┌──

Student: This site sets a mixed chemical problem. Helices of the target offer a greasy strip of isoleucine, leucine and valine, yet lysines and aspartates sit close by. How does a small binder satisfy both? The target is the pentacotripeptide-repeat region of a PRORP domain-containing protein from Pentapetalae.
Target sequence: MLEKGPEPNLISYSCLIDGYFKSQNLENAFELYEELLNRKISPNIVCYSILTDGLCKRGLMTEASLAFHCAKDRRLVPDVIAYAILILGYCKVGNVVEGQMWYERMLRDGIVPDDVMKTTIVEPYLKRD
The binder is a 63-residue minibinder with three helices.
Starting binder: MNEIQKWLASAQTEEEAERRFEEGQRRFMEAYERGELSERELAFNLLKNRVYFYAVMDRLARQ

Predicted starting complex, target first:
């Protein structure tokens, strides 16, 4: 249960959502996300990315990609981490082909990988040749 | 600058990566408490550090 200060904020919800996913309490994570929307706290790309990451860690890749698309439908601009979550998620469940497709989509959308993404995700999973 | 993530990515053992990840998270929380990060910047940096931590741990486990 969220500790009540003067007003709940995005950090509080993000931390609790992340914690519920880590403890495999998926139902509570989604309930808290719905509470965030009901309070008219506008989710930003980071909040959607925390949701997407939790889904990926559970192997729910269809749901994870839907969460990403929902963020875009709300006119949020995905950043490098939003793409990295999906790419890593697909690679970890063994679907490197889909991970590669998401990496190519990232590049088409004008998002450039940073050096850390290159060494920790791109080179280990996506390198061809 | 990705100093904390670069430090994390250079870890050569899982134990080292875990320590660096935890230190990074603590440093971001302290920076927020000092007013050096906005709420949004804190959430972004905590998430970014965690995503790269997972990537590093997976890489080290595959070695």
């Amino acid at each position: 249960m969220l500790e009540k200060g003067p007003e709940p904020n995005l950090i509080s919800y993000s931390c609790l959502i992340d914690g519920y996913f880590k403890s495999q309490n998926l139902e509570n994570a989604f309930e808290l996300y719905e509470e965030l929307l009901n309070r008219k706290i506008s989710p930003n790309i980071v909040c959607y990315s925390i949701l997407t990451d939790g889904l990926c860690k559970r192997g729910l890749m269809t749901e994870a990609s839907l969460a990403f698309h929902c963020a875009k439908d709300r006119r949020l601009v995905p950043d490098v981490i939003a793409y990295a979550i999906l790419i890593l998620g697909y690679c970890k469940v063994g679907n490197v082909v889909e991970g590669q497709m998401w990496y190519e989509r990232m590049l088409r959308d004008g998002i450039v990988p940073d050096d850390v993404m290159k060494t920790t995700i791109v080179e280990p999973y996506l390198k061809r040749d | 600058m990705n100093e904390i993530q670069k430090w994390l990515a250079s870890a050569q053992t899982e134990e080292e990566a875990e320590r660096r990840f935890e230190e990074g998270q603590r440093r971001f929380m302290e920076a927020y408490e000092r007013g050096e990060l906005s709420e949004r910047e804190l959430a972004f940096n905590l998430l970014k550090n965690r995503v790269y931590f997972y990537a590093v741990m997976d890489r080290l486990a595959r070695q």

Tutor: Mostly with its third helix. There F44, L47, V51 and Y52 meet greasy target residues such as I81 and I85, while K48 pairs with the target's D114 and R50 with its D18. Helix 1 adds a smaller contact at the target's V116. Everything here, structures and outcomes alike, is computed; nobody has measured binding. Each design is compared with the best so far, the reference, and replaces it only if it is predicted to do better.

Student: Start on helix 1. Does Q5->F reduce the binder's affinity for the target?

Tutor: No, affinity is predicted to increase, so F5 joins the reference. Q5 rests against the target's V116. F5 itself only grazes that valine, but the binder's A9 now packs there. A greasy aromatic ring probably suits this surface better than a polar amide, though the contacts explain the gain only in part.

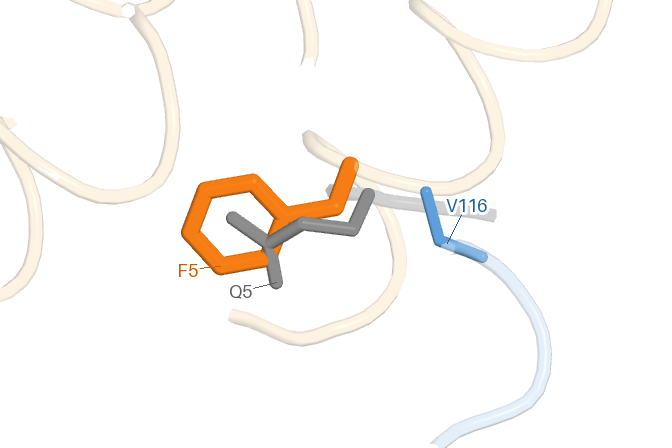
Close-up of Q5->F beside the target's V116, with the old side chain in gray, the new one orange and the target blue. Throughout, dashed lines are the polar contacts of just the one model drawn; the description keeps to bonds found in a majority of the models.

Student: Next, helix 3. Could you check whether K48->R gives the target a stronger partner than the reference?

└──

# [What to do]
Using the listing, collect all lines in which the string "valine" is found.

# [Task solution]
Student: This site sets a mixed chemical problem. Helices of the target offer a greasy strip of isoleucine, leucine and valine, yet lysines and aspartates sit close by. How does a small binder satisfy both? The target is the pentacotripeptide-repeat region of a PRORP domain-containing protein from Pentapetalae.
Tutor: No, affinity is predicted to increase, so F5 joins the reference. Q5 rests against the target's V116. F5 itself only grazes that valine, but the binder's A9 now packs there. A greasy aromatic ring probably suits this surface better than a polar amide, though the contacts explain the gain only in part.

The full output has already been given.